Foto: Markus Winkler

Sehr geehrte Redakteure und Redakteurinnen!

Mit Entsetzen lese ich in „heute“ diese Schlagzeile:
„Rettungsauto bei Klima-Aktion blockiert – Patient tot.“

Ich weiß, dass es eine entsprechende Meldung der Polizei gegeben hat, dann hätten Sie aber sofort ein Dementi schreiben müssen, sobald bekannt wurde, dass die Aktion nichts mit dem Tod des Patienten zu tun hatte.

Anstattdessen am 11.5.23 diese Schlagzeile:
„Toter nach Klima-Protest, jetzt kommt Wahrheit ans Licht.“

Jede Heute-Leserin, die die erste Schlagezeile gelesen hat, interpretiert die zweite als Bestätigung für die Mitschuld der Klima-Aktion.

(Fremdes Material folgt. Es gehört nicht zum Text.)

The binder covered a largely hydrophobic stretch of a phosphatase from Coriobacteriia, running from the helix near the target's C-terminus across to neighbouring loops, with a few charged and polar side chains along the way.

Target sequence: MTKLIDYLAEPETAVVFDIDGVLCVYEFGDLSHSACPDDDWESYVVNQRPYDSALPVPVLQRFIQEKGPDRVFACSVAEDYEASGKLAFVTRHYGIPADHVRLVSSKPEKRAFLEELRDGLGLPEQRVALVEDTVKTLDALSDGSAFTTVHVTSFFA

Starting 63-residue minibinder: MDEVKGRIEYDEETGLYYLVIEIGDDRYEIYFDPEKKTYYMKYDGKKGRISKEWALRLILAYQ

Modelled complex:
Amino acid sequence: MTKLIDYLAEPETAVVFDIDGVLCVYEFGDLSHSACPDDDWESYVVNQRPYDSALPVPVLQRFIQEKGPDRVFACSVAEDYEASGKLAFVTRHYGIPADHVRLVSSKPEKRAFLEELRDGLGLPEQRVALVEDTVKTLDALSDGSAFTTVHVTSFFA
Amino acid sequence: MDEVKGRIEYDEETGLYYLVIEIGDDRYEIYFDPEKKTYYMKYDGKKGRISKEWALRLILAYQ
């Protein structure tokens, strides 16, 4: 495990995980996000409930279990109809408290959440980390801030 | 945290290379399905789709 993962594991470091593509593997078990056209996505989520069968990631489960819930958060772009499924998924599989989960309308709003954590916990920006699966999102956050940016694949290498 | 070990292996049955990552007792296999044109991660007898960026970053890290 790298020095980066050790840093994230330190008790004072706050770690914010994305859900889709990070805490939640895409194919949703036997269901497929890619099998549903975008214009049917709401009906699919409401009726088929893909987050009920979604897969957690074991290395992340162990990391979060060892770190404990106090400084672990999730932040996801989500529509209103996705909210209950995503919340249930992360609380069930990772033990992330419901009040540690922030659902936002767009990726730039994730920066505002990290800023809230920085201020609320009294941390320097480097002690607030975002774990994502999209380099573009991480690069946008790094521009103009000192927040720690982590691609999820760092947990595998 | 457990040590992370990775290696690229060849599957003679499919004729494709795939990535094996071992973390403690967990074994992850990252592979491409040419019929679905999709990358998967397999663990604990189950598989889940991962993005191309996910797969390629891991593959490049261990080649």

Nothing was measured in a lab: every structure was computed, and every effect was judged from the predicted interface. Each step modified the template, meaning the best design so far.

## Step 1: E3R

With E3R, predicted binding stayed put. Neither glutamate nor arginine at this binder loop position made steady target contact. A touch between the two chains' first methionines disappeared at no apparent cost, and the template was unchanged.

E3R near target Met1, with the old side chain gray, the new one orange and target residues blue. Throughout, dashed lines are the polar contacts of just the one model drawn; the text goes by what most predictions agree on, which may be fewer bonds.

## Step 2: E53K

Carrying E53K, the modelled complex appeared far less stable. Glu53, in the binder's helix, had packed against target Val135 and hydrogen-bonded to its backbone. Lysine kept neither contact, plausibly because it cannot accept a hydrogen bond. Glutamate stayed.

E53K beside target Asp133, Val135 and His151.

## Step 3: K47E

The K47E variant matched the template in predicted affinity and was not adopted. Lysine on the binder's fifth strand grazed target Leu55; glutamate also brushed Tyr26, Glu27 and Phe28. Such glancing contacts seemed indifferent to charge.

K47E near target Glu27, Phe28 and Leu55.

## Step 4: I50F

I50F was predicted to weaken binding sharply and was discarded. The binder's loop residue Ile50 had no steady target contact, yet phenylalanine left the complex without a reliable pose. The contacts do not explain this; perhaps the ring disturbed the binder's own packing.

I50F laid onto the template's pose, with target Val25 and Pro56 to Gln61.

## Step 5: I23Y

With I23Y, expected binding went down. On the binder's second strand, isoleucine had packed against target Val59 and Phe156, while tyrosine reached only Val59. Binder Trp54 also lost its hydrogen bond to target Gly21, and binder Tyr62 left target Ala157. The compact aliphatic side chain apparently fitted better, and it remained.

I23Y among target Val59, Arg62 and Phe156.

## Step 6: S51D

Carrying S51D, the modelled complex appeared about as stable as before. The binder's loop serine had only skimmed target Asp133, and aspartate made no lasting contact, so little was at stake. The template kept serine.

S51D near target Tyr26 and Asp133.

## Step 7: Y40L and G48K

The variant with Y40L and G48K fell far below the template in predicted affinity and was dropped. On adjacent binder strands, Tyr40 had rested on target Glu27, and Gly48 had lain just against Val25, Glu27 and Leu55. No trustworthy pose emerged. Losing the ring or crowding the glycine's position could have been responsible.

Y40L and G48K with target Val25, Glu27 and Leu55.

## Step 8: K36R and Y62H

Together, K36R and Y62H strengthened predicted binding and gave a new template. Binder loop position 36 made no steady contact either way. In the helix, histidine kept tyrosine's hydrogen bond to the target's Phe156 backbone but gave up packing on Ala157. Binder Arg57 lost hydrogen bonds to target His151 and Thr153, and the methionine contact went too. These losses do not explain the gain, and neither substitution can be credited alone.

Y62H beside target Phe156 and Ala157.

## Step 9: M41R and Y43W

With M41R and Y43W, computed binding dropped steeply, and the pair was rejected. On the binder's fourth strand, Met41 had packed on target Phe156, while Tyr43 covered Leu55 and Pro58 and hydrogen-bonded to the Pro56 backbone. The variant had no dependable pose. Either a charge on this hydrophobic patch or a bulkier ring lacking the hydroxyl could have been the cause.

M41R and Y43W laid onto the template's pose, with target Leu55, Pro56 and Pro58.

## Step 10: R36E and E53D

Noch dazu schreiben Sie im Textteil dann im Konjunktiv, es ‚dürfte‘ kein kausaler Zusammenhang bestehen, obwohl zu diesem Zeitpunkt schon bekannt gewesen sein müsste, dass keiner bestanden hat.

Solche Berichterstattung, geprägt von Falschmeldungen und Manipulation, überschreitet für mich die Grenze des Erträglichen.

Ich plädiere dringend an Sie, Ihre Haltung zu überdenken und zu einem verantwortungsvollen Journalismus zurückzukehren. Gerade Sie, die Sie ja ein eigenes Klima-Ressort eingerichtet haben, wissen doch um die Dringlichkeit der Klima-Problematik Bescheid und Sie wissen ebenfalls, dass unsere Regierung nichts oder viel zu wenig tut, um gegenzusteuern.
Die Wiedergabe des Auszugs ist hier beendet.